The England cricket team toured Ireland in May 2019 to play a one-off One Day International (ODI) match. The match took place ahead of Ireland's visit to England in July 2019, to play a one-off four-day Test match. In September 2018, The Village in Malahide was named as the venue for the match. The ODI fixture was part of England's preparation for the 2019 Cricket World Cup. England won the one-off ODI match by four wickets.

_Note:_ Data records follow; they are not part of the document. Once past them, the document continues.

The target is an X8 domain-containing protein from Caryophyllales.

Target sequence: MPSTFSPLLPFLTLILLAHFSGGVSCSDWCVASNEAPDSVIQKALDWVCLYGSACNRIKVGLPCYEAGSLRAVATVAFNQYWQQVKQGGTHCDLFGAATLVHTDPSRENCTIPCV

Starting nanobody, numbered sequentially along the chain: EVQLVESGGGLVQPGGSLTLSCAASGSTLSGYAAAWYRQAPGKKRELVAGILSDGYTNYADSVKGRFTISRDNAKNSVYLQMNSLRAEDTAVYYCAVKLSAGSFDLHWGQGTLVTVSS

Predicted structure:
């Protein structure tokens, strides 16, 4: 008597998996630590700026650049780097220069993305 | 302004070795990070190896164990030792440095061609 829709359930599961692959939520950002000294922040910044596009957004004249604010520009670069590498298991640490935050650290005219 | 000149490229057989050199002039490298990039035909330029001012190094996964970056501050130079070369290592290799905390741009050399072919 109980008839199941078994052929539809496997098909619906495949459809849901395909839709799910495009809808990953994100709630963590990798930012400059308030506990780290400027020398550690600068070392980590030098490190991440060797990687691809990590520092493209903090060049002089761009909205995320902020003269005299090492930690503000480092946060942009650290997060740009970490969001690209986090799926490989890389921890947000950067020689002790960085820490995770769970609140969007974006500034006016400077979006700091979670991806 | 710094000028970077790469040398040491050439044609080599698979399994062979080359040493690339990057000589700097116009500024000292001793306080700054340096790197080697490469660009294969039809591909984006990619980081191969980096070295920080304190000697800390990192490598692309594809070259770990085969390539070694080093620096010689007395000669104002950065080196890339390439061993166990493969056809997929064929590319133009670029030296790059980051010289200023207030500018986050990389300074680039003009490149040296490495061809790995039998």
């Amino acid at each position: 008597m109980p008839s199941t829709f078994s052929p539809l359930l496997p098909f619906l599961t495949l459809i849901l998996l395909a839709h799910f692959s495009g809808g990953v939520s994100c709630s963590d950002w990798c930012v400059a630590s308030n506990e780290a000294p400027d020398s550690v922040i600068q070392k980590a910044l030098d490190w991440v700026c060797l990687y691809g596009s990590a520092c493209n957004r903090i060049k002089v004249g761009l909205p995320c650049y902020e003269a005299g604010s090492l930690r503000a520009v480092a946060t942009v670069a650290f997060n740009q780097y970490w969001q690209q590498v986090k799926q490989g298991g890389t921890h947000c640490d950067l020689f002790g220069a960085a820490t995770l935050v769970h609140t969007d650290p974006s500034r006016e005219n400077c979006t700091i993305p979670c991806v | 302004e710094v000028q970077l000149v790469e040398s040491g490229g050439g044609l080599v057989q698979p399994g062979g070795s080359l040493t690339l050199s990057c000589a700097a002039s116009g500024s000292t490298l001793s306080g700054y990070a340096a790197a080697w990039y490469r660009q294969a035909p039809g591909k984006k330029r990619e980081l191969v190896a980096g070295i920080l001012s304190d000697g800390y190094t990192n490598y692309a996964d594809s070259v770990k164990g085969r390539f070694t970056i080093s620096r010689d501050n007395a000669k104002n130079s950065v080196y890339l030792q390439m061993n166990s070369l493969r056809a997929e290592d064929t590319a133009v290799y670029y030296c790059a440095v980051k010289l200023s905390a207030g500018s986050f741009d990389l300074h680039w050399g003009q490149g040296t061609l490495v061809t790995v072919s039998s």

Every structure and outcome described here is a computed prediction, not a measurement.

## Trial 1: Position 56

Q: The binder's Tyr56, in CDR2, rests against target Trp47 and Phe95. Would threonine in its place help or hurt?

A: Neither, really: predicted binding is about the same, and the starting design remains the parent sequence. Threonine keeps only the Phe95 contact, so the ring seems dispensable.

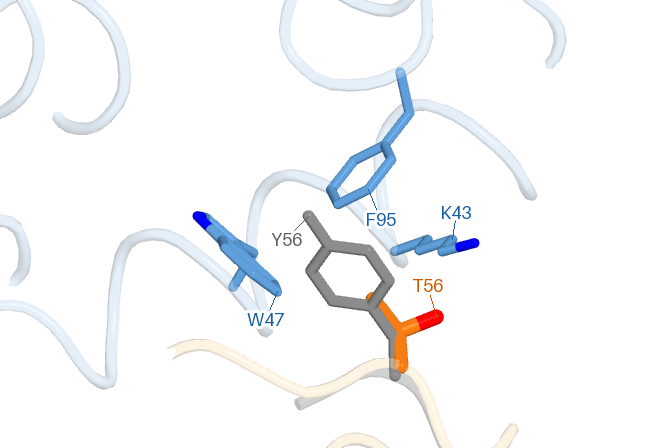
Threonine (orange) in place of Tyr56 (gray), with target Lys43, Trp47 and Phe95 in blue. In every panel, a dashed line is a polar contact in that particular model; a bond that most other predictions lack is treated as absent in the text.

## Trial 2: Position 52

In addition to the provisional World Cup squad, Jofra Archer and Chris Jordan were named in England's squads for this match and the subsequent series against Pakistan, and were in contention for a place in the World Cup side depending on their performances. England finalised their fifteen-man World Cup squad following the conclusion of the matches against Pakistan.

==Squads==

ODI
| Ireland | England |
| William Porterfield (c); Mark Adair; Andrew Balbirnie; George Dockrell; Josh Little; Andrew McBrine; Barry McCarthy; James McCollum; Tim Murtagh; Kevin O'Brien; Boyd Rankin; Paul Stirling; Stuart Thompson; Lorcan Tucker (wk); Gary Wilson (wk); | Eoin Morgan (c); Jofra Archer; Sam Billings (wk); Tom Curran; Joe Denly; Ben Duckett; Ben Foakes (wk); Alex Hales; Chris Jordan; Dawid Malan; Liam Plunkett; Adil Rashid; Joe Root; Jason Roy; James Vince; David Willey; Mark Wood; |

After the England squad was announced, Sam Billings suffered a dislocated shoulder which ruled him out of the match. He was replaced by Ben Foakes. Alex Hales was dropped from England's squad, following a 21-day ban for using recreational drugs. Jason Roy and Mark Wood were also withdrawn prior to the match and were replaced by Ben Duckett and Dawid Malan. The day before the match, Mark Adair was added to Ireland's squad, replacing Stuart Thompson, who was ruled out due to injury.